- _Records shown_:
::::::::
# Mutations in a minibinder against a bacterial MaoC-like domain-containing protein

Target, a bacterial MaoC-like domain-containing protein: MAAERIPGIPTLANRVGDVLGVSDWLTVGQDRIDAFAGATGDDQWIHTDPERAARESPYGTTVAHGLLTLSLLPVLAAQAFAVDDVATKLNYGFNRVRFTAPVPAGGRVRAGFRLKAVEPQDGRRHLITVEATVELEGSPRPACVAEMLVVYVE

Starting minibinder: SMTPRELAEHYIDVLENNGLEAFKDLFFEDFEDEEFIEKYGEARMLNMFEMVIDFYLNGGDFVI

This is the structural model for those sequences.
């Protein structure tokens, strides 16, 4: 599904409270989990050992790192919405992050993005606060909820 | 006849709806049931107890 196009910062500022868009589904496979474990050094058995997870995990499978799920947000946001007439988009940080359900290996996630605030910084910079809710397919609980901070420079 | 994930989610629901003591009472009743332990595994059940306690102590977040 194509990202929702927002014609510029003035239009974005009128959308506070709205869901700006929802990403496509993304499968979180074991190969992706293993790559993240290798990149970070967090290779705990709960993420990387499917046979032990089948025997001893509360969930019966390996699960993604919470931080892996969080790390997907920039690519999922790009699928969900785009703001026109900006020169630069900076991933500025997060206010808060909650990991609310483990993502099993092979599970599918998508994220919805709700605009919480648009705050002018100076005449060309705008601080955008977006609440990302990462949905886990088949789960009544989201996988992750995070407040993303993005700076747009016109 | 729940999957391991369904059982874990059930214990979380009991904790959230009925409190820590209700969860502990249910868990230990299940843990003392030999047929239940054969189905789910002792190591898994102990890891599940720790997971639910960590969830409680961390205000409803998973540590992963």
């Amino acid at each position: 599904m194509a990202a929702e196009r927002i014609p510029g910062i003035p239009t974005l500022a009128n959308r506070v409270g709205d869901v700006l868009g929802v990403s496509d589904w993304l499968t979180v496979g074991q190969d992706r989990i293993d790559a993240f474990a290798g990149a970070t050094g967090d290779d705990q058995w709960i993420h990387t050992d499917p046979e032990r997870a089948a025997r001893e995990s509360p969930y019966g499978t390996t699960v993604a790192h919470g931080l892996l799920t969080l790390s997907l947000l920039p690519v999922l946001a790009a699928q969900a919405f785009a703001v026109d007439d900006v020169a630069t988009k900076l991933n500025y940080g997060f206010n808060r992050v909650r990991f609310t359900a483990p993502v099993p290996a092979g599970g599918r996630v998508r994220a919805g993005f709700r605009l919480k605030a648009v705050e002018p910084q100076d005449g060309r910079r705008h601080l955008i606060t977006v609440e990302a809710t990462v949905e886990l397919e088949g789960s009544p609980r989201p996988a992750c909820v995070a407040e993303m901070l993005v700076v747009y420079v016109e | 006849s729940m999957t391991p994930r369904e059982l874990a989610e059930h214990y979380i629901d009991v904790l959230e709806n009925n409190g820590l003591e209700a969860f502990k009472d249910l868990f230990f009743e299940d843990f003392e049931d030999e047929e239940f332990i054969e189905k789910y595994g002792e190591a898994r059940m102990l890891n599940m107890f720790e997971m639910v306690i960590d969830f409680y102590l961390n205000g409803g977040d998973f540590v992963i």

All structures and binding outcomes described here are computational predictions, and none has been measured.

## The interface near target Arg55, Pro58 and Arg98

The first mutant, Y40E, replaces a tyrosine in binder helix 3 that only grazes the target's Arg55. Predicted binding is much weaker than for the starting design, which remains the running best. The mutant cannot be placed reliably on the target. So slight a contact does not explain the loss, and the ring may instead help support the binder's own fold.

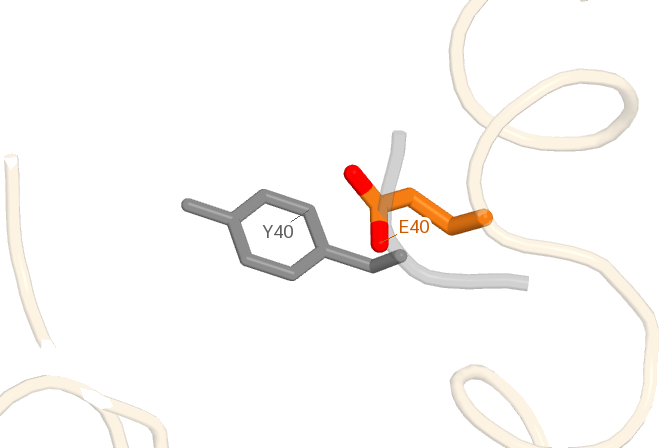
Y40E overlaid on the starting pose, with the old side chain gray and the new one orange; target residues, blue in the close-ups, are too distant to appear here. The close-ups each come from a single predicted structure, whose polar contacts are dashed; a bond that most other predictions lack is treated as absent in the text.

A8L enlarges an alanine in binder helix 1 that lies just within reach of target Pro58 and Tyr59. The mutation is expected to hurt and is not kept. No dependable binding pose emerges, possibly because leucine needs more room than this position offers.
::::::::
Count how many lines in the entries hold "predictions" and reply with that number alone.

- _Reply_:
2